Obtain an initial and optimum solution to the following transportation problem
using Vogel’s Approximation method.
To Available
7 3 2 2
2
1 3 3
3 4 6 5
Demand 4 1 5
To obtain an initial solution using Vogel’s Approximation method, follow these steps:
Step 1: Set up the transportation problem matrix with the given supplies and demands:
To Available
7 3 2 2
2 - 1 3 3
3 4 6 5
Demand: 4 1 5
Step 2: Calculate the penalties for each row and column. The penalty is determined by finding the difference between the smallest and second smallest cost in each row or column.
For the rows:
Row 1 penalty = 3 - 2 = 1
Row 2 penalty = 3 - 1 = 2
Row 3 penalty = 6 - 5 = 1
For the columns:
Column 1 penalty = 7 - 3 = 4
Column 2 penalty = 4 - 2 = 2
Column 3 penalty = 6 - 2 = 4
Step 3: Choose the row or column with the highest penalty, and allocate as much as possible in the cell with the smallest cost for that row or column.
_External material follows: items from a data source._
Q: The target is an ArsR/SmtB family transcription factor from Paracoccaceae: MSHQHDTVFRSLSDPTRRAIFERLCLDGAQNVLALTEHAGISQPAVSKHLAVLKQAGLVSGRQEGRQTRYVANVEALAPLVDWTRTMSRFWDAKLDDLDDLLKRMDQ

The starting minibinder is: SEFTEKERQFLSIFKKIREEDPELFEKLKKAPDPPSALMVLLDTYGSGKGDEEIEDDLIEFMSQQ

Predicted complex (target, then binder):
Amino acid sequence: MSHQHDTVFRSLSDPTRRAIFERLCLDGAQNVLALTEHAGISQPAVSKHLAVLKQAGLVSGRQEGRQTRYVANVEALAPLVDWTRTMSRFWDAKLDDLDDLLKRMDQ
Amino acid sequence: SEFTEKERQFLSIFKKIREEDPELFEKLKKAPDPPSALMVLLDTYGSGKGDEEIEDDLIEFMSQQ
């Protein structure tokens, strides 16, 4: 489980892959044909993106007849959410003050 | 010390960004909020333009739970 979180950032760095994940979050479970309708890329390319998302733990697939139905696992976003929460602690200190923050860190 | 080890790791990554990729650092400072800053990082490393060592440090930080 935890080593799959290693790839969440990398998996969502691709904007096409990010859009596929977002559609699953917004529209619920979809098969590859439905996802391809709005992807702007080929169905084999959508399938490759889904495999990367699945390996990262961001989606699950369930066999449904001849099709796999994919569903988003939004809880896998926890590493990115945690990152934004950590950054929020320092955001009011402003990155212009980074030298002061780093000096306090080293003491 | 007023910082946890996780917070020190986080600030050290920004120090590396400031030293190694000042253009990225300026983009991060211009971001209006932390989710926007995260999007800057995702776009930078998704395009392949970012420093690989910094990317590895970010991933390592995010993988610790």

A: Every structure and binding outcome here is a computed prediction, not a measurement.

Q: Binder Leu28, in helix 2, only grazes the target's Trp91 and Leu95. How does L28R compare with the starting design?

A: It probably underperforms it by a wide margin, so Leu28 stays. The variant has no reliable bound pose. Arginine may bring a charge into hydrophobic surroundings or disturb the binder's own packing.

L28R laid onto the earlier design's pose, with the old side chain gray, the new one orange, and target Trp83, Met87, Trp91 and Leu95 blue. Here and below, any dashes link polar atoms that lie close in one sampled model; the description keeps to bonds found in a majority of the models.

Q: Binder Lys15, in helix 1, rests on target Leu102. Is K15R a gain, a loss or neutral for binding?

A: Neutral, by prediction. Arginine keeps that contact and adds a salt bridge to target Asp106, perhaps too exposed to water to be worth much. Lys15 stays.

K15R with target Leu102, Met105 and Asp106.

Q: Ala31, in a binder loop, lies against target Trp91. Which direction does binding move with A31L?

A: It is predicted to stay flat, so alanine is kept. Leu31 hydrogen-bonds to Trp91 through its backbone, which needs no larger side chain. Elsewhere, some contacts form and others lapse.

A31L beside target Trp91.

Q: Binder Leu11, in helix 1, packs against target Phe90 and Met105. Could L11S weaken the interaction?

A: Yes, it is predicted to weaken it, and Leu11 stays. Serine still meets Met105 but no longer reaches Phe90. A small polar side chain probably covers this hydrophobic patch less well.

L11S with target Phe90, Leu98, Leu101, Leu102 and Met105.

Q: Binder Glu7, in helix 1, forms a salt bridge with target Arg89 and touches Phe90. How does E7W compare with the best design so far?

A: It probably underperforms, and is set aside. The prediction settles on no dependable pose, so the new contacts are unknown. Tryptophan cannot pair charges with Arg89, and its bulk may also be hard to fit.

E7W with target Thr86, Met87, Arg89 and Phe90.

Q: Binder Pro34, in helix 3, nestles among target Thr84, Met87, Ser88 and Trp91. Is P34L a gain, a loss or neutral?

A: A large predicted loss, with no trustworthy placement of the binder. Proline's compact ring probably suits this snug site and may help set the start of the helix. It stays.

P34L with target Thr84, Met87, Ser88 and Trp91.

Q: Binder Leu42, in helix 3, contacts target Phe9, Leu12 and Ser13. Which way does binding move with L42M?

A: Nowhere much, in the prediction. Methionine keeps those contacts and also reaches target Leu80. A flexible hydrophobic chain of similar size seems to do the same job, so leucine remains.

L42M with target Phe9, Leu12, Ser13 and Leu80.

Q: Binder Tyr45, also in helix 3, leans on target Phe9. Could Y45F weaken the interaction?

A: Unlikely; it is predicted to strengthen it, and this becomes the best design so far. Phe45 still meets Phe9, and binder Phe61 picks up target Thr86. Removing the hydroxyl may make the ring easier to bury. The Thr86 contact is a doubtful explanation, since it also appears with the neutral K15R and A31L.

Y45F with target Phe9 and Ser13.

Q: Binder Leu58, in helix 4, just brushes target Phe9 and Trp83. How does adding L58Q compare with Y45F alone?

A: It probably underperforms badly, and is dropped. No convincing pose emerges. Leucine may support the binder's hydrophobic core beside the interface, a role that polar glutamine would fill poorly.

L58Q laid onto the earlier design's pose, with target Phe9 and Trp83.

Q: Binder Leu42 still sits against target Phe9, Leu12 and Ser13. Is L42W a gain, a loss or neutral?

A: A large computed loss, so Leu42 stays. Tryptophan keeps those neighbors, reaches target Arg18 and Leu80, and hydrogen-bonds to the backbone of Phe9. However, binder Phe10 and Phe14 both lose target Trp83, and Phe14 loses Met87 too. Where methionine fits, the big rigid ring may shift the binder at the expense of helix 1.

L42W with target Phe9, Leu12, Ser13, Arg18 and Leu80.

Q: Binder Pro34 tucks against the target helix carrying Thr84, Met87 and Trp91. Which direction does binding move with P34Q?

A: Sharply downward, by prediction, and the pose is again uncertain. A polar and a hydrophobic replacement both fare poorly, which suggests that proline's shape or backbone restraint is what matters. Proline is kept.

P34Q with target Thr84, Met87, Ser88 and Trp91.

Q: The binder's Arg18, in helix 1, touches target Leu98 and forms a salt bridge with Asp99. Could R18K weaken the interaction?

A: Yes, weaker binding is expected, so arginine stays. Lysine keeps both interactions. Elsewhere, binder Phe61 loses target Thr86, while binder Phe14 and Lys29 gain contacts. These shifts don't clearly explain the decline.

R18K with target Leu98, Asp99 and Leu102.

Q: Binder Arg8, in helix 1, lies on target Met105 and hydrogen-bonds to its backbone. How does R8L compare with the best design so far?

In the case of a tie, prioritize the row.
In this case, the highest penalty is 4 for columns 1 and 3. Column 2 has a penalty of 2. Since column 1 and 3 have the same penalty, we prioritize column 1.
Allocate as much as possible in the cell with the smallest cost in column 1:
Allocate 2 units from row 2 in the cell (2, 1) with cost 1. After allocation, update the available supply and demand:
To Available
7 3 2 0
- - 1 3 3
3 4 6 5
Demand: 4 1 5
Step 4: Recalculate the penalties for the remaining rows and columns:
For the rows:
Row 1 penalty = 3 - 2 = 1
Row 3 penalty = 6 - 5 = 1
For the columns:
Column 2 penalty = 4 - 3 = 1
Column 3 penalty = 6 - 2 = 4
Step 5: Choose the row or column with the highest penalty and allocate as much as possible in the cell with the smallest cost for that row or column.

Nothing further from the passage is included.